### WORK REQUIRED
Please copy every line of the records below that holds the word "EVQLVESGGGLVQPGRSLTLSCAASGFTVRTNFMGWYRQAPGKQRELVAAISLLITYYADSVKGRFTISRDNAKNSIYLQMNSLRPEDTALYYCAAAEKFIDEPDYWGQGTQVTVSS".

### DATASET
- - - - -

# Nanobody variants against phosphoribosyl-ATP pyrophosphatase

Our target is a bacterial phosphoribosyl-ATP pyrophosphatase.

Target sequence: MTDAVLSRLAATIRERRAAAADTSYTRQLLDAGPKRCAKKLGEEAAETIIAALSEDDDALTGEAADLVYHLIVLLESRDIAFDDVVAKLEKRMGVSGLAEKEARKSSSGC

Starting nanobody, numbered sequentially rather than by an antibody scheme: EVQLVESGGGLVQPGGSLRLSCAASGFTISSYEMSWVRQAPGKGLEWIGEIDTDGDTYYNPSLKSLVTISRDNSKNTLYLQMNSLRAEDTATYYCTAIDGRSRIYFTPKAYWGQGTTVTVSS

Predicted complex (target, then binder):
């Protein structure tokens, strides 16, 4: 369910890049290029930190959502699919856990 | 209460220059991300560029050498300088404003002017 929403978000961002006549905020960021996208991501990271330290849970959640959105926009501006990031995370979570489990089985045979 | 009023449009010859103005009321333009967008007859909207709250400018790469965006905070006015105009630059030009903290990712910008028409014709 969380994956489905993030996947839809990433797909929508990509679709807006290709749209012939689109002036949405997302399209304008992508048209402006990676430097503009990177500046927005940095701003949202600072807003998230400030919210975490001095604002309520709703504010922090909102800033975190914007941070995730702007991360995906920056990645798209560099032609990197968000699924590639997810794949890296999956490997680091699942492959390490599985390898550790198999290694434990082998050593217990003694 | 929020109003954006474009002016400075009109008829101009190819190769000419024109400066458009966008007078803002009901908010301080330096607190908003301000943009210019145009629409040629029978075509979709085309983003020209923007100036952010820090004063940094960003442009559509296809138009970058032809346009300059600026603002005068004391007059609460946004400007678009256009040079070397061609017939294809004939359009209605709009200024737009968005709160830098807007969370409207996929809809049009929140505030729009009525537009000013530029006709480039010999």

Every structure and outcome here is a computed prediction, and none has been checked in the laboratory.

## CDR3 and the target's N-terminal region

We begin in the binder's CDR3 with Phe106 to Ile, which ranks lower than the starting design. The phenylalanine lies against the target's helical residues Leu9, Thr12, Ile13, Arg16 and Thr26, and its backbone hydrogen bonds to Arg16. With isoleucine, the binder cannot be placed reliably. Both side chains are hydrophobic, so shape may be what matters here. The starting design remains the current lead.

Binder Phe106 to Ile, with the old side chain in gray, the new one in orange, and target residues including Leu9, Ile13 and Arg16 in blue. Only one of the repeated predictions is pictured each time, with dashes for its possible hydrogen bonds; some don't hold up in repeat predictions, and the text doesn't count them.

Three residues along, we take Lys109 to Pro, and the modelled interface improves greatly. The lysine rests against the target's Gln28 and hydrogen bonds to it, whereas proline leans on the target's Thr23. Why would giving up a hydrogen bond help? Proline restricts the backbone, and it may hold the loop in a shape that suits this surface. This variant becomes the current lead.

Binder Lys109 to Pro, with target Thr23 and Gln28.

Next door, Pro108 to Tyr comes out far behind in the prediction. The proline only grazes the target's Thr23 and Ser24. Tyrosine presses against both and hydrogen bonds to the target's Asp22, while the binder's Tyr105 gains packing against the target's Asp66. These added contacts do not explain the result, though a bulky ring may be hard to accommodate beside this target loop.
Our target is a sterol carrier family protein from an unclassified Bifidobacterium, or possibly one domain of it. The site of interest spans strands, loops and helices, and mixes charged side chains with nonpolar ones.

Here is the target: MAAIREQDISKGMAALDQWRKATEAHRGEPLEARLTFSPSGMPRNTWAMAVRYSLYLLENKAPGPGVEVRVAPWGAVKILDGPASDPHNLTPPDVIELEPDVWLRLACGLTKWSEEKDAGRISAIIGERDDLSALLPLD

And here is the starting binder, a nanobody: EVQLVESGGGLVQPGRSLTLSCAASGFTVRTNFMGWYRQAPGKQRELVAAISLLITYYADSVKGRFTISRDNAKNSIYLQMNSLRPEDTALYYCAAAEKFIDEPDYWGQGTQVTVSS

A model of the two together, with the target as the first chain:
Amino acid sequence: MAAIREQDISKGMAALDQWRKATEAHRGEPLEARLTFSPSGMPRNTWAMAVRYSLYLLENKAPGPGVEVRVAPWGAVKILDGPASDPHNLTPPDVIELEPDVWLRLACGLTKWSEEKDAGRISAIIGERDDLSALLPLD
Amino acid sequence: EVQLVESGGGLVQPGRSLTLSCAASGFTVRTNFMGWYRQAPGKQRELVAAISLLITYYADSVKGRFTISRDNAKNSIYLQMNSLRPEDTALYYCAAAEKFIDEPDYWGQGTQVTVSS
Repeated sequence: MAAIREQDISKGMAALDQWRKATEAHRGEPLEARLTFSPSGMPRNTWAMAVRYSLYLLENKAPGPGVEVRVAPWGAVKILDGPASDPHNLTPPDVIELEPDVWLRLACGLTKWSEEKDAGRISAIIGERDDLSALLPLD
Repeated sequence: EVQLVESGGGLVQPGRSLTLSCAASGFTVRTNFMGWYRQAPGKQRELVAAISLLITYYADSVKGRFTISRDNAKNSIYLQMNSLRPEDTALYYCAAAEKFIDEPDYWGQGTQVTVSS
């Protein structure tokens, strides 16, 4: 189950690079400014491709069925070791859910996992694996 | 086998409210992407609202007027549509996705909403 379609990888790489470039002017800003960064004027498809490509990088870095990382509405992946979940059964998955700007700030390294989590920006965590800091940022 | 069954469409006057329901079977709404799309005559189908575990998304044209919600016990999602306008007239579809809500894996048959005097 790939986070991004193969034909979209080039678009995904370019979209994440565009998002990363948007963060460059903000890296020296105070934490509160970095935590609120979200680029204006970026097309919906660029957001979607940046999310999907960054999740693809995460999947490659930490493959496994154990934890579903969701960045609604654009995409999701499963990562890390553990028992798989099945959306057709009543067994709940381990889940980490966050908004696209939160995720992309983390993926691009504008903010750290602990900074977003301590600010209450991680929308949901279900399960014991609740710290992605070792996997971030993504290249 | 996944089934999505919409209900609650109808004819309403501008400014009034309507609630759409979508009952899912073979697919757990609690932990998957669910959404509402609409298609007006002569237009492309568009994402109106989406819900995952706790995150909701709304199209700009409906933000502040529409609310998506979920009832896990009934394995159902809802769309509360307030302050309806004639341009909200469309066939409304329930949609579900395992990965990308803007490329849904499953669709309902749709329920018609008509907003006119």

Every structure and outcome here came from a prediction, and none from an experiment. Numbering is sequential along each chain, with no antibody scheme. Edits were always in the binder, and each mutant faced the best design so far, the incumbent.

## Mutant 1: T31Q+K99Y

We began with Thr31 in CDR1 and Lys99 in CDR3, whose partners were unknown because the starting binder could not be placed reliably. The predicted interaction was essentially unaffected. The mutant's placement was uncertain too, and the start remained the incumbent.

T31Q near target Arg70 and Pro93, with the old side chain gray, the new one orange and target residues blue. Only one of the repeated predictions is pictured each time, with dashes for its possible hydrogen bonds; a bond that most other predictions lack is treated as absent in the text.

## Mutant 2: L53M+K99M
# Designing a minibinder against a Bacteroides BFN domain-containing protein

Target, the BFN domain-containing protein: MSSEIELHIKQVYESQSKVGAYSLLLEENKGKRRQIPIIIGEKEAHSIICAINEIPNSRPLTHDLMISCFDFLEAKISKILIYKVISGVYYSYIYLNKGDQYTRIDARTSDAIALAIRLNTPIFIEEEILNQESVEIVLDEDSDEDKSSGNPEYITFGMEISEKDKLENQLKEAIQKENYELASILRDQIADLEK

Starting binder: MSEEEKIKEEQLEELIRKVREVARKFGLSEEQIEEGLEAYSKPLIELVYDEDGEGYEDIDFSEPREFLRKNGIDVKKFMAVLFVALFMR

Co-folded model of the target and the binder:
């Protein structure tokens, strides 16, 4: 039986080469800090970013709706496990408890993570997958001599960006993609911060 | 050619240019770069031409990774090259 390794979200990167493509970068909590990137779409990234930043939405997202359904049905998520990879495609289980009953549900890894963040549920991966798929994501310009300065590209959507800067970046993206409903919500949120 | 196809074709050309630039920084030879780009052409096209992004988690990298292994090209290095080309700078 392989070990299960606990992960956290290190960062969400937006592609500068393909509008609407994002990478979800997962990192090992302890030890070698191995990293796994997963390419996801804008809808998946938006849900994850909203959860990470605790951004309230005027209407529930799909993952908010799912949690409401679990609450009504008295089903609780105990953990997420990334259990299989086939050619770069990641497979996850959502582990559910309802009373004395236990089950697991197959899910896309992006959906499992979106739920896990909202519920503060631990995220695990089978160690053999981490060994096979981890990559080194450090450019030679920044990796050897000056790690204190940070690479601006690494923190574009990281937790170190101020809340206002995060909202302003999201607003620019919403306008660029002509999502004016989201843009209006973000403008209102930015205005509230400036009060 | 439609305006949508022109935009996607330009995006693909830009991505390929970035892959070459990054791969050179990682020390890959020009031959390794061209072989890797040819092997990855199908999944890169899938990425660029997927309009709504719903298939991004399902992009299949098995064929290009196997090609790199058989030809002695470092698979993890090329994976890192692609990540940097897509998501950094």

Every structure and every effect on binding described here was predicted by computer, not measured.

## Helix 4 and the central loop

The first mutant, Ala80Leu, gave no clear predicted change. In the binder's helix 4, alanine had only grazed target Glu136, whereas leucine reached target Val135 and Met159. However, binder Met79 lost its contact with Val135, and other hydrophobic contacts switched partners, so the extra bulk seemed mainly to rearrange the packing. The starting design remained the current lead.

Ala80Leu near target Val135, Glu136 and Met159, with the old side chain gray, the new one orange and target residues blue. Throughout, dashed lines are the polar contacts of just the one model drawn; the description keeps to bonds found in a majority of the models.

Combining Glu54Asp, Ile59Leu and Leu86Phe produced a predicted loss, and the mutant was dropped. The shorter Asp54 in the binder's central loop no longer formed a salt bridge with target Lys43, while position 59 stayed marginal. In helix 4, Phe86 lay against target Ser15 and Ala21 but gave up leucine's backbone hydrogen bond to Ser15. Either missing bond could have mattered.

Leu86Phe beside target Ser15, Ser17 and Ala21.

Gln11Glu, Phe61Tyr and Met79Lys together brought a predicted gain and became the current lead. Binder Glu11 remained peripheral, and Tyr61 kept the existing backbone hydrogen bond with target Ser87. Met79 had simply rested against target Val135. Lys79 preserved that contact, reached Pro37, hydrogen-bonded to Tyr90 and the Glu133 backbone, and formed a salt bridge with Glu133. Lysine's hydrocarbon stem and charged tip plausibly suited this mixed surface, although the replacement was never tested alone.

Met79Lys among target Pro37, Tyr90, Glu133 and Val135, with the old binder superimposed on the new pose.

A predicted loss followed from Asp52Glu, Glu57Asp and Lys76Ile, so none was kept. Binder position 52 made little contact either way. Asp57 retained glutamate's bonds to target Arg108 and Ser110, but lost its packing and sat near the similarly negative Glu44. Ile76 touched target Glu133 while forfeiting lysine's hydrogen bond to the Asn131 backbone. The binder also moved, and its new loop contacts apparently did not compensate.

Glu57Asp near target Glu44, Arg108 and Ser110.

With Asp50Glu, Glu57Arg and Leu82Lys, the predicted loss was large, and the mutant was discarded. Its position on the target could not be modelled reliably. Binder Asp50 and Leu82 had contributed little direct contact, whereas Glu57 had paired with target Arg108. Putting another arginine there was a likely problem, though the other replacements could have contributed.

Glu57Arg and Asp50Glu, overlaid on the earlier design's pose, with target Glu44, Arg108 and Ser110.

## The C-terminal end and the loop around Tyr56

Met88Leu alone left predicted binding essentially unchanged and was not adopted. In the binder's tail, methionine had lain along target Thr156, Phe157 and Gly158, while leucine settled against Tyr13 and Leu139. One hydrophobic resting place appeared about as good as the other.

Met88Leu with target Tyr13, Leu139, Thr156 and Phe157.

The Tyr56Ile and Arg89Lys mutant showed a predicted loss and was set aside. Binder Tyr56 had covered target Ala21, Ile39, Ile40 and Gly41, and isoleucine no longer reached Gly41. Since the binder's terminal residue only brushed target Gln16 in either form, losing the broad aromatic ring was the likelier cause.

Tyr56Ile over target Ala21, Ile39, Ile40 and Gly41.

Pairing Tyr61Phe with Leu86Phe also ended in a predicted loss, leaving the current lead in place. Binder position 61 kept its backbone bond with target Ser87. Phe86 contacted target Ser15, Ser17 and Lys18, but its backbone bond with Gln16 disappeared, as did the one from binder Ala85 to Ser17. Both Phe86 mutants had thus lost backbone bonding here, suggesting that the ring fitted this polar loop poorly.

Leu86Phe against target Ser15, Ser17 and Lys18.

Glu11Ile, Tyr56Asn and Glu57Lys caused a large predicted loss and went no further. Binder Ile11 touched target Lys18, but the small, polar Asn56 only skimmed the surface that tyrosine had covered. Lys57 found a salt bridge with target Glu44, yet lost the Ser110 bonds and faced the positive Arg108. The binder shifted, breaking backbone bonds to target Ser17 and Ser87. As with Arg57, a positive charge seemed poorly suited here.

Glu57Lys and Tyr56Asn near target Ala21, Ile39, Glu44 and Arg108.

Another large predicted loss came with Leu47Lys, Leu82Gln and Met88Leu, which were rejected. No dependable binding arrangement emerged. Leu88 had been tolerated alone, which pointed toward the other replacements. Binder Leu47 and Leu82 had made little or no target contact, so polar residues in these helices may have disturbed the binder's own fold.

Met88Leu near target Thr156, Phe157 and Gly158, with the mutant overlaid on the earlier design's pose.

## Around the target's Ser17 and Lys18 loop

- - - - -

### RESULT FOR THIS TASK
And here is the starting binder, a nanobody: EVQLVESGGGLVQPGRSLTLSCAASGFTVRTNFMGWYRQAPGKQRELVAAISLLITYYADSVKGRFTISRDNAKNSIYLQMNSLRPEDTALYYCAAAEKFIDEPDYWGQGTQVTVSS
Amino acid sequence: EVQLVESGGGLVQPGRSLTLSCAASGFTVRTNFMGWYRQAPGKQRELVAAISLLITYYADSVKGRFTISRDNAKNSIYLQMNSLRPEDTALYYCAAAEKFIDEPDYWGQGTQVTVSS
Repeated sequence: EVQLVESGGGLVQPGRSLTLSCAASGFTVRTNFMGWYRQAPGKQRELVAAISLLITYYADSVKGRFTISRDNAKNSIYLQMNSLRPEDTALYYCAAAEKFIDEPDYWGQGTQVTVSS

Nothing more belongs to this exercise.